Semakin mendekat, bukan menjauh, dan selalu datang tepat waktu. Apakah itu? jawabannya jelas sekali bahwa itu adalah maut, kematian. Sebuah tapal batas kehidupan, karena setiap yang bernyawa pasti akan mati. Nah, duhai diri, apakah sudah mempersiapkan segala bekal yang akan kita bawa kelak saat maut datang menghampiri?, sungguh maut tak memandang tua muda, kaya miskin, atau sakit dan sehat.

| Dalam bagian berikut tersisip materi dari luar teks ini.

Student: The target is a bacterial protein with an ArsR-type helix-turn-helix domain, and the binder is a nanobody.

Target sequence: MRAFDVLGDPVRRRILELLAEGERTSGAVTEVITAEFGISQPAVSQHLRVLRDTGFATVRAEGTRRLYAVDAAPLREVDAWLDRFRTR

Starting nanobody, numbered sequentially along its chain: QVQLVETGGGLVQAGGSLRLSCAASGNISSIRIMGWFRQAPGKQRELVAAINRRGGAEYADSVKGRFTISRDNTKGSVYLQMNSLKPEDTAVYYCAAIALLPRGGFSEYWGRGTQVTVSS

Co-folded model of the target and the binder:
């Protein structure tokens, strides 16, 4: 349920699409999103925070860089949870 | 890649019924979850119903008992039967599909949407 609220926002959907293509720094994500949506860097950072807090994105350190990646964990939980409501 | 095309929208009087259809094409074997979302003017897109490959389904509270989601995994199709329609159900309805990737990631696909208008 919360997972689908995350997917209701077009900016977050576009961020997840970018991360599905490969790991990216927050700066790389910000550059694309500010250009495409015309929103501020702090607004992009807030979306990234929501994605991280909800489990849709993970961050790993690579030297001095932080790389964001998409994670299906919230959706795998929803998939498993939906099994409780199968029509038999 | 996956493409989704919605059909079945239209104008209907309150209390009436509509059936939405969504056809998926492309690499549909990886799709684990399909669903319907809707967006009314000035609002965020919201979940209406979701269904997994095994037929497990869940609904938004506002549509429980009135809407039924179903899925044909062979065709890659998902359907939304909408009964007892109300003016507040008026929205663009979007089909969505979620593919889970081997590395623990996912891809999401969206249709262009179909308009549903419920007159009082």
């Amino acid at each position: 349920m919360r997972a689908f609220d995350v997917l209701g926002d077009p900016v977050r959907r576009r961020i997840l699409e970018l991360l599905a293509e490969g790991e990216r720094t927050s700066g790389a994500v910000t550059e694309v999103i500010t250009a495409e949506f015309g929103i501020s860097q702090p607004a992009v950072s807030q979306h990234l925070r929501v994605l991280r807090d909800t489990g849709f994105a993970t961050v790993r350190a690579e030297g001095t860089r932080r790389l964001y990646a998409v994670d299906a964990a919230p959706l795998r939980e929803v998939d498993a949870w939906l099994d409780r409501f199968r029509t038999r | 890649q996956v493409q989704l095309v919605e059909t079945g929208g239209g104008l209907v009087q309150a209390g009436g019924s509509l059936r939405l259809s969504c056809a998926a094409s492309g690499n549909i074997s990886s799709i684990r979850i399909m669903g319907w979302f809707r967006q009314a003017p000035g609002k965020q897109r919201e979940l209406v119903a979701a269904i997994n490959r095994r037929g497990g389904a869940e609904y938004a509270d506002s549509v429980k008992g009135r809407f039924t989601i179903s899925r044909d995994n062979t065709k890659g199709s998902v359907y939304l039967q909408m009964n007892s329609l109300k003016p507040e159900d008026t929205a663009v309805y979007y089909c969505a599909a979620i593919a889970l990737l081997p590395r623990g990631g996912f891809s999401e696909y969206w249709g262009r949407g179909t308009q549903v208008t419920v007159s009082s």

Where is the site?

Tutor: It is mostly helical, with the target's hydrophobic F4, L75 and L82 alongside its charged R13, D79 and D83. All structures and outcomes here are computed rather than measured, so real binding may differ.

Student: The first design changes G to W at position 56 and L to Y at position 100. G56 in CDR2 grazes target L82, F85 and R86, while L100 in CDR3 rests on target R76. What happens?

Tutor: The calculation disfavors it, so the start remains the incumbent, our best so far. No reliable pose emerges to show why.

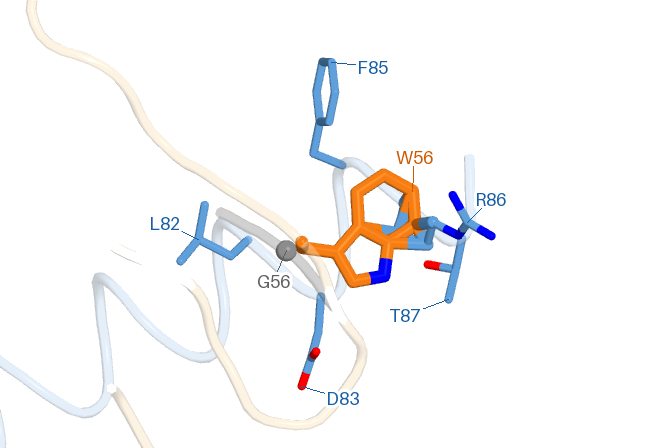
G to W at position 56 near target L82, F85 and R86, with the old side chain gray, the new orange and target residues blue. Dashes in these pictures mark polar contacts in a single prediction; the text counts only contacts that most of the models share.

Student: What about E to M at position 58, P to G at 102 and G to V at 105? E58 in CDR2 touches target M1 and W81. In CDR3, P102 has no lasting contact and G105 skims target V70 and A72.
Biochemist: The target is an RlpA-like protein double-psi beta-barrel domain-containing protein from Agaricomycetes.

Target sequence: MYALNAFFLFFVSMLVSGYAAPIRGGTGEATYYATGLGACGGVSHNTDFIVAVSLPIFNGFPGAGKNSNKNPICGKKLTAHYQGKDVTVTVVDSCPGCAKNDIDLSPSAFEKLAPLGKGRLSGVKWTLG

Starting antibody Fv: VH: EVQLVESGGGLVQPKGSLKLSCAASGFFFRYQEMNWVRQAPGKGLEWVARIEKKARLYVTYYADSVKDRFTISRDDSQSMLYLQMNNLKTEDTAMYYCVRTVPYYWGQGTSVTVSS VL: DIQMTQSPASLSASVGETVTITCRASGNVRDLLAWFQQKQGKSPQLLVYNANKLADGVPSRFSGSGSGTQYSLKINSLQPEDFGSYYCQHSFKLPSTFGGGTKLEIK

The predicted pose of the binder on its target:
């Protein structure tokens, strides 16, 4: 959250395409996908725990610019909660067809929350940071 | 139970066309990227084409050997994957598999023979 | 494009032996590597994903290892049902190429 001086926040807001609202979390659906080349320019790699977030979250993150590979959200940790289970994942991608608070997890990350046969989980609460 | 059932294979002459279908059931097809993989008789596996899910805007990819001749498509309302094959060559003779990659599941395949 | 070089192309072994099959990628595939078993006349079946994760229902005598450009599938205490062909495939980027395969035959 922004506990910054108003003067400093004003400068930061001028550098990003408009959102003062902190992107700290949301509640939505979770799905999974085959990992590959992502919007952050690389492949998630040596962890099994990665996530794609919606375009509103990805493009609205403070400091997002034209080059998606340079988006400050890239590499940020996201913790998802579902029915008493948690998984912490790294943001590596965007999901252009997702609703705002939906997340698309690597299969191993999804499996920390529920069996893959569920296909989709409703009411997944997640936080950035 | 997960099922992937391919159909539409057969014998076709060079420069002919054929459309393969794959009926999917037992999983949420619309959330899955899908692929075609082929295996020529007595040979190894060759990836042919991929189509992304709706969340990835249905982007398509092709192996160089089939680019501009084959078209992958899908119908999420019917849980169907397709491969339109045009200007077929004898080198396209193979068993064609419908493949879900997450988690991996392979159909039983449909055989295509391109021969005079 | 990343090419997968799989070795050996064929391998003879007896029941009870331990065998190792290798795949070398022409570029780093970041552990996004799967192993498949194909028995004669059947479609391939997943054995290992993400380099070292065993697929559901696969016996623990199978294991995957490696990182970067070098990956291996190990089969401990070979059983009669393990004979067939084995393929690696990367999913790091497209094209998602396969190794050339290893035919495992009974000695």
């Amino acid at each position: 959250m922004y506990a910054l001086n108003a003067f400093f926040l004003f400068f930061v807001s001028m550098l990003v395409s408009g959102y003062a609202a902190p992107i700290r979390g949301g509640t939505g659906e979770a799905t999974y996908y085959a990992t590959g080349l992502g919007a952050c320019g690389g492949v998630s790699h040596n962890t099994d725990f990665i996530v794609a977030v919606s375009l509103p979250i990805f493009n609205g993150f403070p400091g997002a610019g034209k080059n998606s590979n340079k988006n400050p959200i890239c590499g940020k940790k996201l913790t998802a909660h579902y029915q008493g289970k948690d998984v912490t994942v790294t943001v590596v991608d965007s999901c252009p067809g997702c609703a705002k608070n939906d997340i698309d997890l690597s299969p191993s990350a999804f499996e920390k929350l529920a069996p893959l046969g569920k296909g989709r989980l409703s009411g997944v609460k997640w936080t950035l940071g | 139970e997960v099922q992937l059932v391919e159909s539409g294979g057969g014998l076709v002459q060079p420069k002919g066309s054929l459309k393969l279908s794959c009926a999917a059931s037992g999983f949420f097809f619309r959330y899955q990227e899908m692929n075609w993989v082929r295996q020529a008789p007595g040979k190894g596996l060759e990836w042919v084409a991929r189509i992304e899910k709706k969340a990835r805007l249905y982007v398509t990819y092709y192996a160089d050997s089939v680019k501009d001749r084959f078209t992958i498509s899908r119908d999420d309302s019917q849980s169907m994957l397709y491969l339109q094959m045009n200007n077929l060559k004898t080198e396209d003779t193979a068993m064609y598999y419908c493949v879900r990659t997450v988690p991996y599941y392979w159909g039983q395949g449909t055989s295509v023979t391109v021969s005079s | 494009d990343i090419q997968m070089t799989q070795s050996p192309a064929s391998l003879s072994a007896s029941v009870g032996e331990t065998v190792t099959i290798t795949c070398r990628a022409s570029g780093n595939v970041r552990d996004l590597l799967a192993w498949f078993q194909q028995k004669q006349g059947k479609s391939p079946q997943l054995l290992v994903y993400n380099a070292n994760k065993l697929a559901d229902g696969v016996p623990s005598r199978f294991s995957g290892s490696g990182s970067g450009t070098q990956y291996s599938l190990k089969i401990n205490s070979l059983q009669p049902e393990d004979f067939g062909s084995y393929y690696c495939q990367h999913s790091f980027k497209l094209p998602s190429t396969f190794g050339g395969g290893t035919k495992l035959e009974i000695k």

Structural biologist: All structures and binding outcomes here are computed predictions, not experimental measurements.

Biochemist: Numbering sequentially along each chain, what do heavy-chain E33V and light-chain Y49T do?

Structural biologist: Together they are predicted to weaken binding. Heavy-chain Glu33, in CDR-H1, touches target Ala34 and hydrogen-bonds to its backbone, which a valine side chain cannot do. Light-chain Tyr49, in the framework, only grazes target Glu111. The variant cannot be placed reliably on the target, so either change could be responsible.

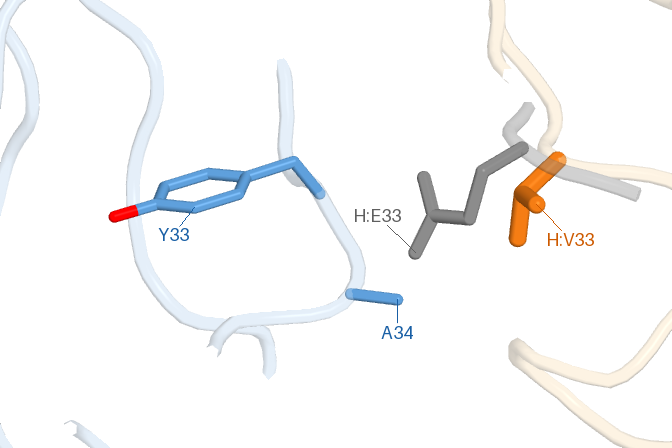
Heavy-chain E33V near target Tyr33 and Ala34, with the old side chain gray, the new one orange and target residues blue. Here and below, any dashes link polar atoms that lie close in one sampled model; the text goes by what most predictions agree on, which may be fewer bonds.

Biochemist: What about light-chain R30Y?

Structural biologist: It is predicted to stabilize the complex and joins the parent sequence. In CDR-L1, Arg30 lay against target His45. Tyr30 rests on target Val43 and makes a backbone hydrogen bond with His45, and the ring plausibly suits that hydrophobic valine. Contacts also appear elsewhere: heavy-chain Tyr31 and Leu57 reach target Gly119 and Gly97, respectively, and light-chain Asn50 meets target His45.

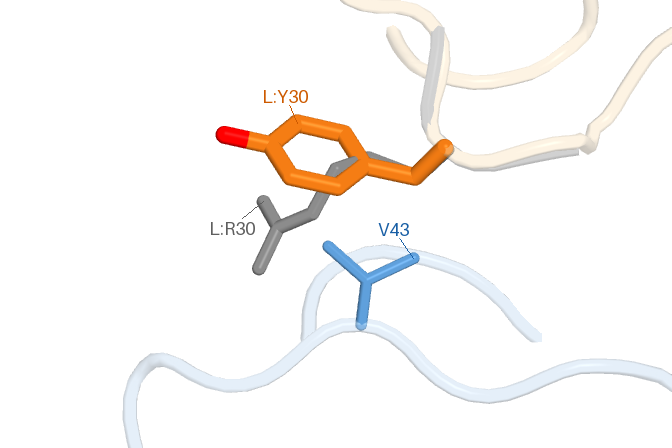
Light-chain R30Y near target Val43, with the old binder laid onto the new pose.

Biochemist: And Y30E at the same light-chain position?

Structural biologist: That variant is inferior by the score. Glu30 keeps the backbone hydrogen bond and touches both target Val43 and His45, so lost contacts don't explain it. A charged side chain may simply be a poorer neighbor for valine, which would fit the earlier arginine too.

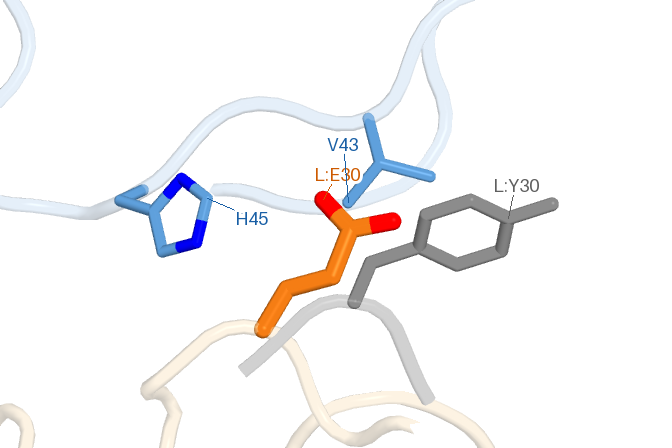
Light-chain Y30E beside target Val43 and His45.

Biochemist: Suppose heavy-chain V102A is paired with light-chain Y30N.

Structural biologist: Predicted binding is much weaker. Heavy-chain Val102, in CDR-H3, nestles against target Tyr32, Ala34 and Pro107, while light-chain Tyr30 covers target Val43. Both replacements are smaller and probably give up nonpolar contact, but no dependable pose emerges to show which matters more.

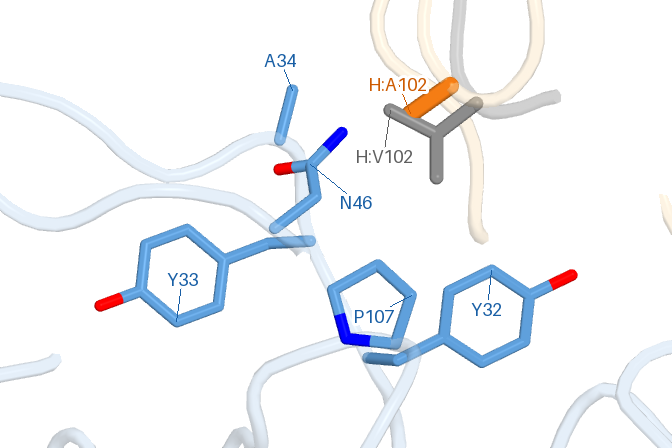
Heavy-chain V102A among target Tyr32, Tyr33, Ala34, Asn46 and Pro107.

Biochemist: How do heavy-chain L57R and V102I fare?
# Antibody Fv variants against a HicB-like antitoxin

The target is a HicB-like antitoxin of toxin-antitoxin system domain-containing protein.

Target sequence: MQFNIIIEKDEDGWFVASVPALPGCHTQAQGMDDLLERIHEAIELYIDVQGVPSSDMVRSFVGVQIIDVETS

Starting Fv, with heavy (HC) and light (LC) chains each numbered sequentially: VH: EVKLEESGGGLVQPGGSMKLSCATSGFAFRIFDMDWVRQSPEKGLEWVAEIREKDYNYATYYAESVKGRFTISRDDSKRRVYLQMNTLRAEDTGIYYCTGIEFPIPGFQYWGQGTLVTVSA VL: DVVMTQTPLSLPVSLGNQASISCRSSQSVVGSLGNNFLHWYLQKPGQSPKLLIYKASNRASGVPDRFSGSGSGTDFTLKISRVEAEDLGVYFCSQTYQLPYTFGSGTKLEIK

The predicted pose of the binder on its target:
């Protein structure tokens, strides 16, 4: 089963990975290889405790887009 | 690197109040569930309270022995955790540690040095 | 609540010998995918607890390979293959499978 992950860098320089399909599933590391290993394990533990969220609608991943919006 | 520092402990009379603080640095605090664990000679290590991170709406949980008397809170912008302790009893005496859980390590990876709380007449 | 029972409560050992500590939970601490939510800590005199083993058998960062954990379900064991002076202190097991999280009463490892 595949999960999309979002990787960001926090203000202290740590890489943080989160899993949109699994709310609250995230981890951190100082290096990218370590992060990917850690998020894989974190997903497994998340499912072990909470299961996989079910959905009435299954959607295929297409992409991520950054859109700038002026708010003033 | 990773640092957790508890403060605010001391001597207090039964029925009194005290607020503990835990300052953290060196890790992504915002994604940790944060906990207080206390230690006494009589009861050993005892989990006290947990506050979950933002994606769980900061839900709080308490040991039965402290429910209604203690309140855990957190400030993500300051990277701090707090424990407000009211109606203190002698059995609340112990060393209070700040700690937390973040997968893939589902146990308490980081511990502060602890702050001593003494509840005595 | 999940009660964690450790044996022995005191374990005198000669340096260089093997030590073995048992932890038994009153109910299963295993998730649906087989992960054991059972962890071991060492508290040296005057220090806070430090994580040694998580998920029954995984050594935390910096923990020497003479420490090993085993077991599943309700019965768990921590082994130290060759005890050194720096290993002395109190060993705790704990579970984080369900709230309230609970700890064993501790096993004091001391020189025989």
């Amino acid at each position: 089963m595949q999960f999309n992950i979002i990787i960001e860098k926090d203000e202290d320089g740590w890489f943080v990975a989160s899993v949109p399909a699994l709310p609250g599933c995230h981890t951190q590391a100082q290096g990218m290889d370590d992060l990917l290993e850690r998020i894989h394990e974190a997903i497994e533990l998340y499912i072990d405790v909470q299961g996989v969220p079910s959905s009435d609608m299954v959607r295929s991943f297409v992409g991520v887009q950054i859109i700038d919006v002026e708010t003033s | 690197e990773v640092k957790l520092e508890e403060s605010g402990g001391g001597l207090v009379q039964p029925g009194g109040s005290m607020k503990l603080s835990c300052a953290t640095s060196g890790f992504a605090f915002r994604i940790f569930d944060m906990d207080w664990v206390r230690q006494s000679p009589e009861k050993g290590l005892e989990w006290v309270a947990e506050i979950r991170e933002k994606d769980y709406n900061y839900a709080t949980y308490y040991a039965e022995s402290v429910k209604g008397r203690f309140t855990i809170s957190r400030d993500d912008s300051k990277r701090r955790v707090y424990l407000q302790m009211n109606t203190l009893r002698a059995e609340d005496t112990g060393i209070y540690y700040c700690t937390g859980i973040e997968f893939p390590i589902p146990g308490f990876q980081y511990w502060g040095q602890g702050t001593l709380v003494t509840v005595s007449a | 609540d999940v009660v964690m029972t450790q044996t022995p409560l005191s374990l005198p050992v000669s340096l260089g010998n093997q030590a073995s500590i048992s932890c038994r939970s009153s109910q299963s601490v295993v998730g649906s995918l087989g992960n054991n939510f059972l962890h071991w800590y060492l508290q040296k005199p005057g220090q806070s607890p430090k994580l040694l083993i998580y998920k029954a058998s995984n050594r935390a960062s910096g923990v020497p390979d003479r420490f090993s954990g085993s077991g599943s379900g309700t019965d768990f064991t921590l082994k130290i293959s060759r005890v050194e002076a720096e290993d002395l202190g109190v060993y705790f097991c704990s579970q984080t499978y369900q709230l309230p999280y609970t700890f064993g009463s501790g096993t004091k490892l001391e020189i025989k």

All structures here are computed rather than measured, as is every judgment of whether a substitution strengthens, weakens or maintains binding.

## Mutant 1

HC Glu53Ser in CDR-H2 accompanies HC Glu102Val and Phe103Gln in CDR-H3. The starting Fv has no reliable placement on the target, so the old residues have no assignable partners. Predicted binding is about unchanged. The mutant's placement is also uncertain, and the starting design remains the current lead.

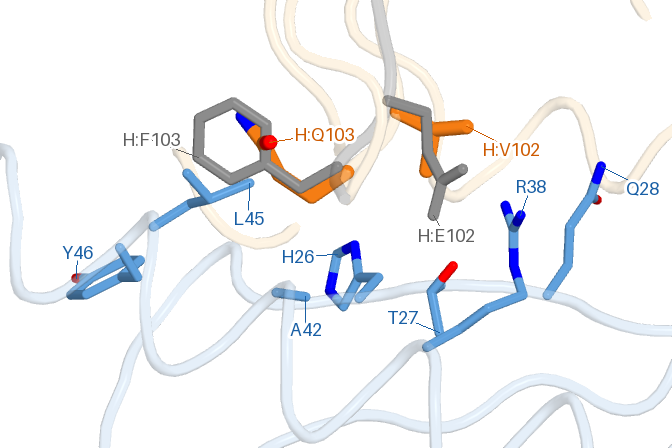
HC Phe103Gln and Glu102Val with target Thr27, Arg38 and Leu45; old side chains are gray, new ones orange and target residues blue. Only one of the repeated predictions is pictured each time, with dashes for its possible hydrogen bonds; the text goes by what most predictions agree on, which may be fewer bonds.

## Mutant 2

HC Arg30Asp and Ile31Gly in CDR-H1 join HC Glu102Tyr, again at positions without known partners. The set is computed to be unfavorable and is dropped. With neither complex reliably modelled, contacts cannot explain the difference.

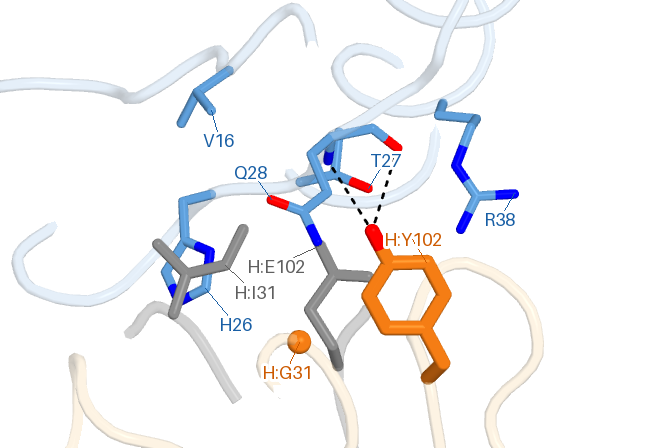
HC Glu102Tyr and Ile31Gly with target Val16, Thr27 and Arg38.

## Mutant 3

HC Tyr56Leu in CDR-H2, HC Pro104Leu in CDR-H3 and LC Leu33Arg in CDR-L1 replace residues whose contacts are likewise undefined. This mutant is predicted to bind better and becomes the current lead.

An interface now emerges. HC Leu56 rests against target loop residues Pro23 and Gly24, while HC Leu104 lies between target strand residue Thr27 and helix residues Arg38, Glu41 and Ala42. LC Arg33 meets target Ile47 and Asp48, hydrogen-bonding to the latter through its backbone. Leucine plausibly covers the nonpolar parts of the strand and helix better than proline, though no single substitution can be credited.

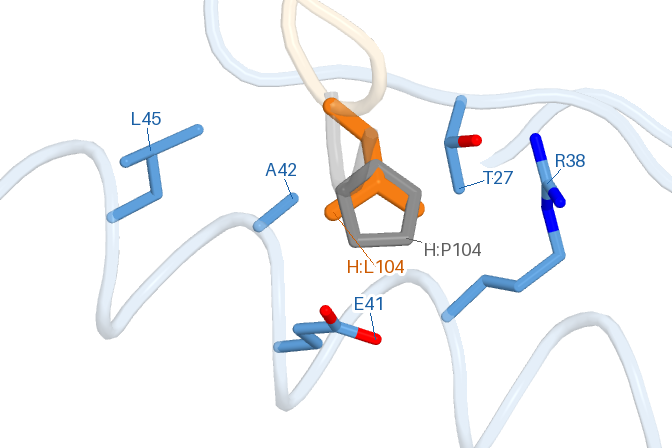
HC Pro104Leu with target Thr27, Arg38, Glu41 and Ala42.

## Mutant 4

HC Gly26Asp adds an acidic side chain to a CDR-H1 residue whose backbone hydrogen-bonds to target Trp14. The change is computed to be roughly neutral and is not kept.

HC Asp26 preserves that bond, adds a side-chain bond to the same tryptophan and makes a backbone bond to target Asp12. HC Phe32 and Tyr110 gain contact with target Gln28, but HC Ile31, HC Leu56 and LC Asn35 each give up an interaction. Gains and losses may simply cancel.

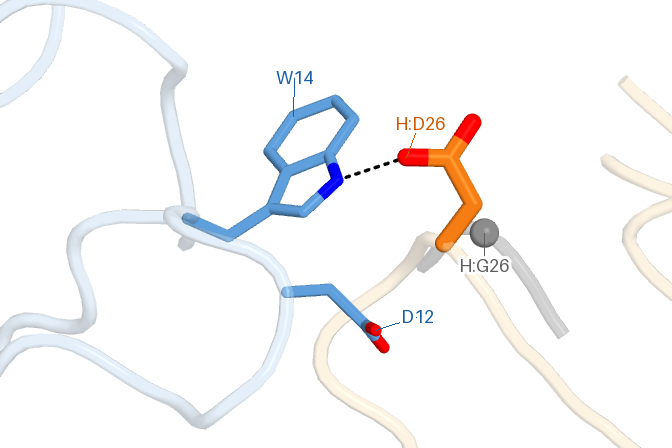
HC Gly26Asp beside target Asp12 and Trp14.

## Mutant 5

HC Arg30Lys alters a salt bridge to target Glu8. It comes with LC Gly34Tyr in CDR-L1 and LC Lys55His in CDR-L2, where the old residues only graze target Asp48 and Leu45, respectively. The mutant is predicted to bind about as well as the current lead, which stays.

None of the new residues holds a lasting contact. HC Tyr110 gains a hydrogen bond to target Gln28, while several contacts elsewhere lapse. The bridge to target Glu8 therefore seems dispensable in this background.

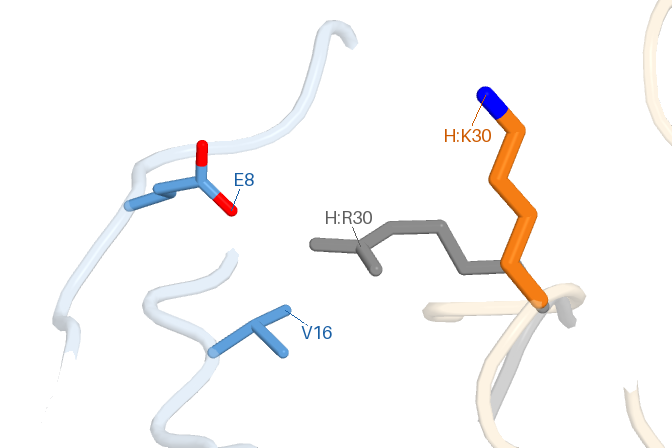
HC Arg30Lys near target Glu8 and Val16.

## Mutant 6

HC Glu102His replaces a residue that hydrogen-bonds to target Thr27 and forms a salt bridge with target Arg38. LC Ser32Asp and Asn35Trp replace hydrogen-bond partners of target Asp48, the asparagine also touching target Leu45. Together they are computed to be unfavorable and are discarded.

Kematian adalah sebaik-baiknya nasehat. Mengingatkan kita bahwa tidak ada yang abadi di dunia ini. Semua datang dan pergi dari awal hingga akhir terus berganti sampai kiamat datang. Duhai diri, apa yang dirasa saat mendengar sebuah kabar kematian?. Bisa jadi hati ini bergetar, rasa takut datang menyelinap, memporak-porandakan hati yang selalu merasa belum siap. Lantas, apa yang kita perbuat?. Kebanyakan kita, hanya hanyut sesaat, lalu kembali tenggelam dalam sebuah rutinitas tanpa ruh. Ruh kita kembali lupa bahwa kita juga akan menyusul mereka yang telah tiada. Bahwa kita akan didatangi oleh sesuatu yang tak pernah ingkar janji, yaitu MAUT.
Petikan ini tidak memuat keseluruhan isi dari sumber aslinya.